Je me demandais encore où était passé Méliès ? On sait en effet qu’à sa naissance le jeune cinéma est tiraillé entre deux voies ou deux écoles, celle réaliste et toute documentaire des frères Lumière, et celle onirique, féérique, ludique du magicien Georges Méliès. Ces deux composantes ne cesseront, depuis cent-vingt ans, de cohabiter et leur complémentarité de contribuer au succès des chefs d’œuvre que nous chérissons. Où est passée chez les Lumière la magie ? La réponse est déjà donnée, l’apparition de l’image-mouvement sur l’écran provoquait par elle-même un tel émerveillement que ses premiers spectateurs n’avaient pas besoin de voyages sur la lune pour crier leur stupéfaction.
Une dernière question m’a poursuivi, quittant cette projection, pourquoi les frères Lumière se sont-ils, autour de 1905, désintéressés de leur magnifique invention ? Comment n’en ont-ils pas mieux perçu les développements industriels, commerciaux, culturels, artistiques, au-delà de ces minuscules bouts d’essai ? Auguste et Louis Lumière, d’une imagination très fertile, semblent avoir été requis par d’autres inventions qu’ils firent breveter en grand nombre, parmi lesquelles la « plaque autochrome », la « photostéréosynthèse » ou quantité de médicaments… C’est bien l’occasion de rappeler, au sujet du cinéma, qu’un média naît toujours (au moins) deux fois. Une longue chaîne de collaborations ajouta, retoucha, développa, enrichit la première boîte de projection pour aboutir aux prouesses optiques qui ne cessent d’alimenter notre cinéphilie. Les enthousiastes usagers du cinéma qui vinrent après les frères Lumière le perfectionnèrent, le co-créèrent.

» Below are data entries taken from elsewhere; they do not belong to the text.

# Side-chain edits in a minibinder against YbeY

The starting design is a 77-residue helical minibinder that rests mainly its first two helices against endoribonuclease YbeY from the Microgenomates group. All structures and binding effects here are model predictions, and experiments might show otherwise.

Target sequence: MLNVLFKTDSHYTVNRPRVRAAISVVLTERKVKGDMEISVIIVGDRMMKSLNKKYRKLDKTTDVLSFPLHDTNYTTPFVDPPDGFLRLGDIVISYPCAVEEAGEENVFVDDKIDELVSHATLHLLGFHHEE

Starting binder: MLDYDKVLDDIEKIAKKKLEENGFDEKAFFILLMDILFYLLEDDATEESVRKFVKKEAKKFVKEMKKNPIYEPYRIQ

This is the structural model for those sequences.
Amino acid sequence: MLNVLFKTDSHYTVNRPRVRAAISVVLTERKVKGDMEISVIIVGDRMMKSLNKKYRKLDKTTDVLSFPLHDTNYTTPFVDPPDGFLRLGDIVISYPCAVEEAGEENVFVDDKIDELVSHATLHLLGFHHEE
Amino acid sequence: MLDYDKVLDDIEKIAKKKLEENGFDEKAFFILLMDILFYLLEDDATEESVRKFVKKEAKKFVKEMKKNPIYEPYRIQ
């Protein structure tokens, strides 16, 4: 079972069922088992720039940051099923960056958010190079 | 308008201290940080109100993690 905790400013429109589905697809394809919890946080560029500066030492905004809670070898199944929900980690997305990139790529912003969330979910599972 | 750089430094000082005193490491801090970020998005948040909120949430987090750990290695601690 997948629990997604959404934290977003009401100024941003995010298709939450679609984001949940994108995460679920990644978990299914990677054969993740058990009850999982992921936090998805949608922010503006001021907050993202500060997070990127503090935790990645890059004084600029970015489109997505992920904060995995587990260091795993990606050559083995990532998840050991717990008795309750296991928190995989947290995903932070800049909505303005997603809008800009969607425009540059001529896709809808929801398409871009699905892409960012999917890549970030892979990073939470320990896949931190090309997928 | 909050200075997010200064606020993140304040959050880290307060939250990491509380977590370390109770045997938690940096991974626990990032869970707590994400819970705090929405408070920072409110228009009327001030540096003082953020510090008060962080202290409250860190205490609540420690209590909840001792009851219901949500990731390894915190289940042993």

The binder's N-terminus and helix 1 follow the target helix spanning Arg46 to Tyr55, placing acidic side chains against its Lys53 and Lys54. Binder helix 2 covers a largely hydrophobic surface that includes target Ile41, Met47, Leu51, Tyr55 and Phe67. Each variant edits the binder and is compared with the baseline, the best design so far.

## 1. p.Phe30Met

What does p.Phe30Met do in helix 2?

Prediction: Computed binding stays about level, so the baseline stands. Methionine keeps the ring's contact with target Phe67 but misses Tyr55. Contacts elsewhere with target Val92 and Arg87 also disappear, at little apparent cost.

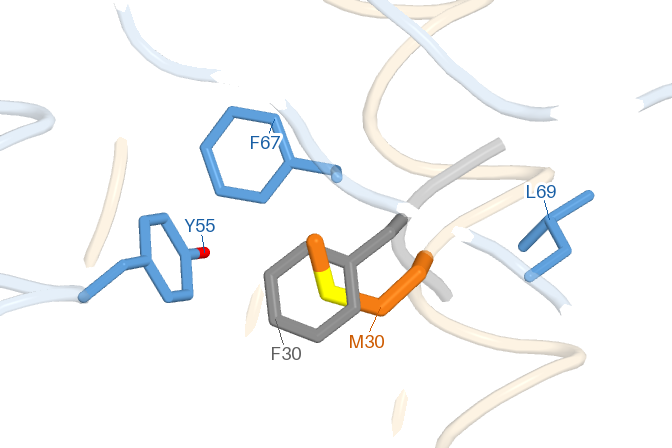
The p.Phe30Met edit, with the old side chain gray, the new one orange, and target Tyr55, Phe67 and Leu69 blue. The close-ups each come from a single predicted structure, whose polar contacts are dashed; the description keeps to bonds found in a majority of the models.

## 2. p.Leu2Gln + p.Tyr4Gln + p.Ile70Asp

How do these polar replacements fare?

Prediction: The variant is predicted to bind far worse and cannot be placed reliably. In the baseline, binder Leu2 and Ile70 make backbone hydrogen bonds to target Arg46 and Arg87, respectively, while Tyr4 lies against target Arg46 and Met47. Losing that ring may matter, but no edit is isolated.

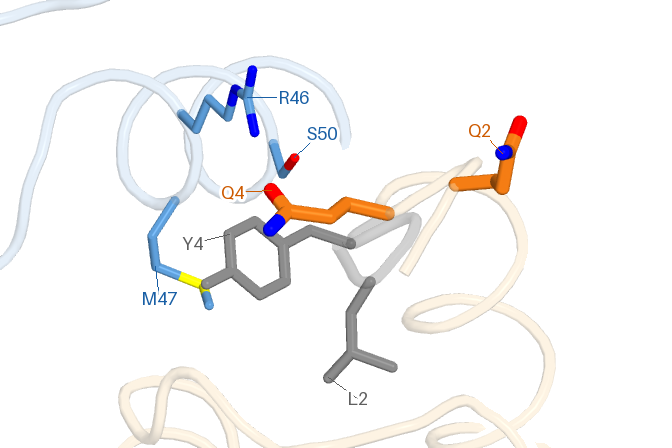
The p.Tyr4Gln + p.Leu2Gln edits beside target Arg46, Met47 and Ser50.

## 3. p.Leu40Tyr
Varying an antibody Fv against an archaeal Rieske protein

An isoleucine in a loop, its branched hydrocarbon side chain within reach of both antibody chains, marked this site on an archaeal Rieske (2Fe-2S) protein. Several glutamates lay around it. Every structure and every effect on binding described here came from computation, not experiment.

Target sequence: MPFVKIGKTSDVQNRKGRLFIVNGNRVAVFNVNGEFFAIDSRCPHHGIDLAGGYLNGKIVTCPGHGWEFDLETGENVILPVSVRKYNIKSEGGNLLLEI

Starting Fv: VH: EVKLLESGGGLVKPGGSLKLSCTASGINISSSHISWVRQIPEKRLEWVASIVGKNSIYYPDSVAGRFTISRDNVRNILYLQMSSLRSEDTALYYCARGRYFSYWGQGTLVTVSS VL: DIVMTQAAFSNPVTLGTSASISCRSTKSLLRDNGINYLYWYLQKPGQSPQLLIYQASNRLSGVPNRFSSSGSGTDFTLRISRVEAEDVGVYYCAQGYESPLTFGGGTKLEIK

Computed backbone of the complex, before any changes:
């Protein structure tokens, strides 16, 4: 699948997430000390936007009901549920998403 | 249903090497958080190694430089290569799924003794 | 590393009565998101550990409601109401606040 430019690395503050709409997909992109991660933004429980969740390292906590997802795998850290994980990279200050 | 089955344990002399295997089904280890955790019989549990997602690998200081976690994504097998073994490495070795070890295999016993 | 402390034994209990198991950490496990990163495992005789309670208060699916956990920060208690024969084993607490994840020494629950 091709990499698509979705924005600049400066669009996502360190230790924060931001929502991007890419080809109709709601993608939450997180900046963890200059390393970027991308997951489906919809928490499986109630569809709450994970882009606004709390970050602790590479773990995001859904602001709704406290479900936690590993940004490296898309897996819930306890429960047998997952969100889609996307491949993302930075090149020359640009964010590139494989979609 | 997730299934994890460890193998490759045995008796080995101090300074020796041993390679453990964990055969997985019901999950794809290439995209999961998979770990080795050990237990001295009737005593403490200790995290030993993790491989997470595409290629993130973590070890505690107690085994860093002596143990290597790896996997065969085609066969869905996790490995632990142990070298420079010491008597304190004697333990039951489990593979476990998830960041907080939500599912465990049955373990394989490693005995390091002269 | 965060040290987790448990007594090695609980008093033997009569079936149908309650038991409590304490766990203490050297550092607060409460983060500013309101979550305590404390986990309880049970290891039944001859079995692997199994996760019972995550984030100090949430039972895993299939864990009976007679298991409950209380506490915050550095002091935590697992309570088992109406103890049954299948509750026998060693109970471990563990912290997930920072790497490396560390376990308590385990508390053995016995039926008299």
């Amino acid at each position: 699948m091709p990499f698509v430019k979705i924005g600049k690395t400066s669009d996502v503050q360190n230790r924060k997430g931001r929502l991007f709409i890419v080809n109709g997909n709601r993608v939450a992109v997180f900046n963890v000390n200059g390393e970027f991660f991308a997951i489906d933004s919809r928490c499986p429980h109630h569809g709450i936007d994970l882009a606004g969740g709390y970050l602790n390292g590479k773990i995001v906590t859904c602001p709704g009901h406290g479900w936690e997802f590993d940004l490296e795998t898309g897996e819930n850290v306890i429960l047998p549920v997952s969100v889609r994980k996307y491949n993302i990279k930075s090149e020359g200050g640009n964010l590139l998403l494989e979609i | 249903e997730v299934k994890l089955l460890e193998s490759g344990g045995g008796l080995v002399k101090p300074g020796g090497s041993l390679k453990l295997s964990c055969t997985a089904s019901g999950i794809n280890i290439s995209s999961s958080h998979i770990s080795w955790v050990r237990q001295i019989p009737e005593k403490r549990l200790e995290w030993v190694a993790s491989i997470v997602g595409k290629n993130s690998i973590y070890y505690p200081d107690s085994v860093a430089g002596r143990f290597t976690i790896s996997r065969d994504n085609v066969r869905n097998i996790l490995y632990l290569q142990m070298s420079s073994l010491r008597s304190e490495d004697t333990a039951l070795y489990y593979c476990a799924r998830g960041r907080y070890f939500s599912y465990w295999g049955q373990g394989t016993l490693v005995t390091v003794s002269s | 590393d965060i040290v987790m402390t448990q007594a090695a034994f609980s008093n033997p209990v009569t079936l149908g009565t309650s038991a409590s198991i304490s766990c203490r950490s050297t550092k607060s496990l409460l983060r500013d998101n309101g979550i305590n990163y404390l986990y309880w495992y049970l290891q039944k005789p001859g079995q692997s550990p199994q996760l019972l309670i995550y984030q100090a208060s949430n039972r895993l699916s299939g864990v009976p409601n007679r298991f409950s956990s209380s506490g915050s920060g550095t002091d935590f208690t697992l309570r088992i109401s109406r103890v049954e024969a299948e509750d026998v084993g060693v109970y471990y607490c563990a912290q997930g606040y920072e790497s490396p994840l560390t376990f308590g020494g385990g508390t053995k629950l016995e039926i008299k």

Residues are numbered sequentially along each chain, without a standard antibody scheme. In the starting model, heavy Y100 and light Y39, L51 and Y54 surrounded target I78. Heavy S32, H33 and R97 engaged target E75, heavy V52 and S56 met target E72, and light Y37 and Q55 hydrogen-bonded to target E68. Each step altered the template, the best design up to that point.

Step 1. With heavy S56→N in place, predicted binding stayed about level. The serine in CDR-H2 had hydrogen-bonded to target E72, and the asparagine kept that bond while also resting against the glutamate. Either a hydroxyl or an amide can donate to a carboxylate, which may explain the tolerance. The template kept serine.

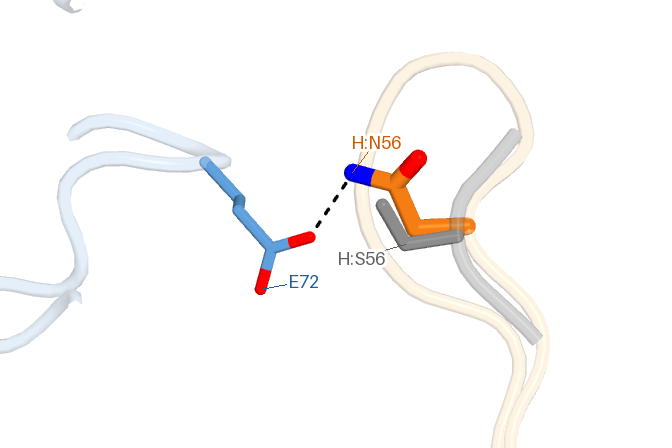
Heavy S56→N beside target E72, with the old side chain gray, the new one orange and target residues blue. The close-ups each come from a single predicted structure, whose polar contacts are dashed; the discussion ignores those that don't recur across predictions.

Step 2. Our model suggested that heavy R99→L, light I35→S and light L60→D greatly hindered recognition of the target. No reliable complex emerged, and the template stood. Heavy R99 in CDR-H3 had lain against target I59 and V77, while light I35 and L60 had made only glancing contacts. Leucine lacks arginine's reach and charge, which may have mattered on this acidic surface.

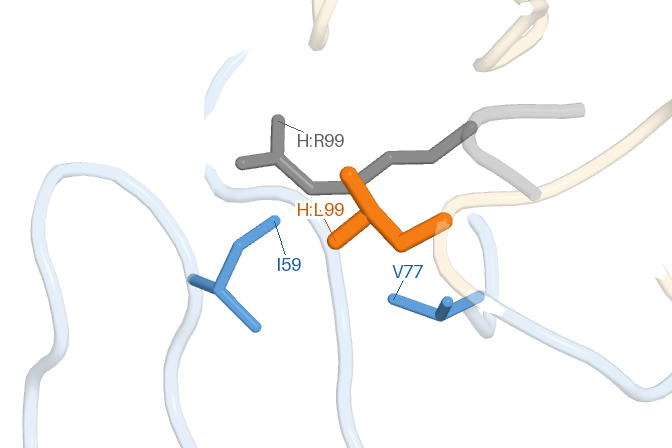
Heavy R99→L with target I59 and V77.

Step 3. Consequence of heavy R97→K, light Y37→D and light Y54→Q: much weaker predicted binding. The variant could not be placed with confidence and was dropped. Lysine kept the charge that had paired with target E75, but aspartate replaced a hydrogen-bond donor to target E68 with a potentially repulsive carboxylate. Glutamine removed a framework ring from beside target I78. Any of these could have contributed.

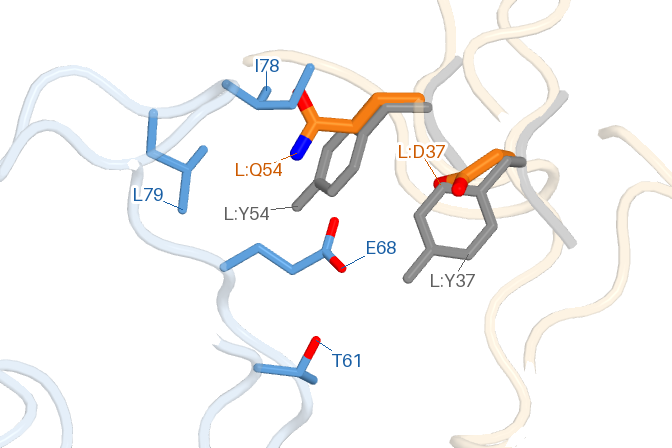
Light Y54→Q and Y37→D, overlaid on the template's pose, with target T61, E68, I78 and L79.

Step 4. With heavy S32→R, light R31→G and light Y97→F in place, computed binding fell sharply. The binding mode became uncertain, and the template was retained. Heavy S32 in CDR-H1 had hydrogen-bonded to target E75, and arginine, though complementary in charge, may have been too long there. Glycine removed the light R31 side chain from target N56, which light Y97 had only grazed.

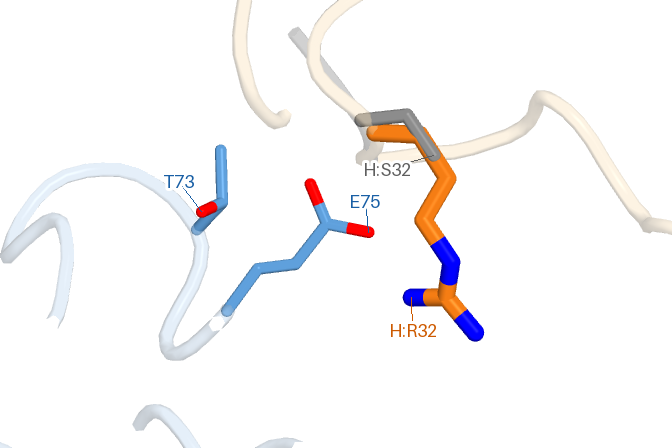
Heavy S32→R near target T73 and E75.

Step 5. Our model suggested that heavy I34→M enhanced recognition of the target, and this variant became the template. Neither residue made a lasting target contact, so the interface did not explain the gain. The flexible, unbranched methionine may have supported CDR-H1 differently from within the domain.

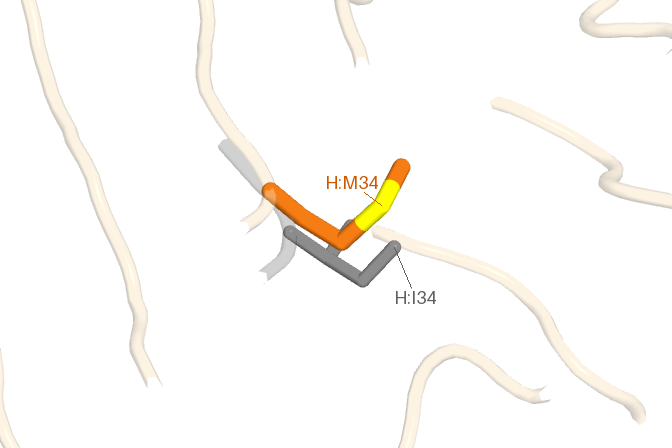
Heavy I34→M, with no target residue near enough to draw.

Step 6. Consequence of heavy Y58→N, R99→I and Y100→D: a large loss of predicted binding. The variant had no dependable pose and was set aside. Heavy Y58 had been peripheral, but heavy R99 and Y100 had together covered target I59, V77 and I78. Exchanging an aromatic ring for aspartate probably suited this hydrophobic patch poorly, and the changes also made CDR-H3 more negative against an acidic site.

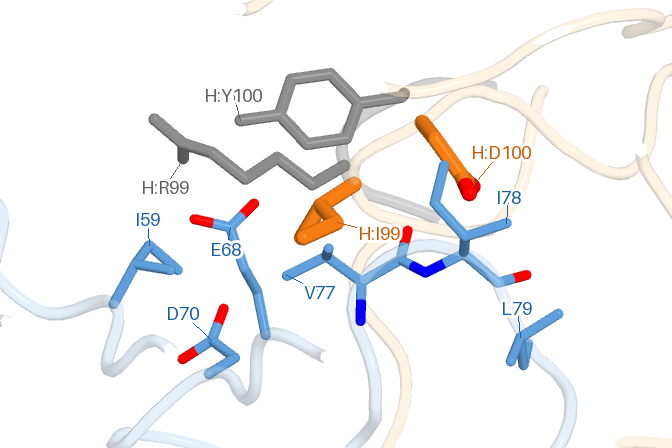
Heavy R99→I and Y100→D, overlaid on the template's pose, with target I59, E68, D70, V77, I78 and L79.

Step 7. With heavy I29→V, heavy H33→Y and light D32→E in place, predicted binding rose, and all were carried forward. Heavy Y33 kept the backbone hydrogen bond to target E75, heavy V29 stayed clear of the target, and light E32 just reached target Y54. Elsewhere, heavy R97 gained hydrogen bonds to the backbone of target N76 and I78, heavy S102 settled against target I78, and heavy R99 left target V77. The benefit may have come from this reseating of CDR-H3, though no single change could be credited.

Je connais mal cette histoire et je serai reconnaissant à un lecteur de ce blog de m’indiquer, sur ce sujet, une bonne histoire du premier cinéma. Je n’ai tenté, par ce billet, que de rendre palpable, à la suite de la projection du film-montage de Frémaux, le choc immense apporté par ces jeunes images : d’un coup les apparences se dédoublaient, s’ouvraient à un nombre indéfini de simulacres et de copies, et une nuée d’opérateurs se lançaient pour nous divertir, nous étonner, mais aussi nous documenter et nous instruire, à la conquête optique de la Terre.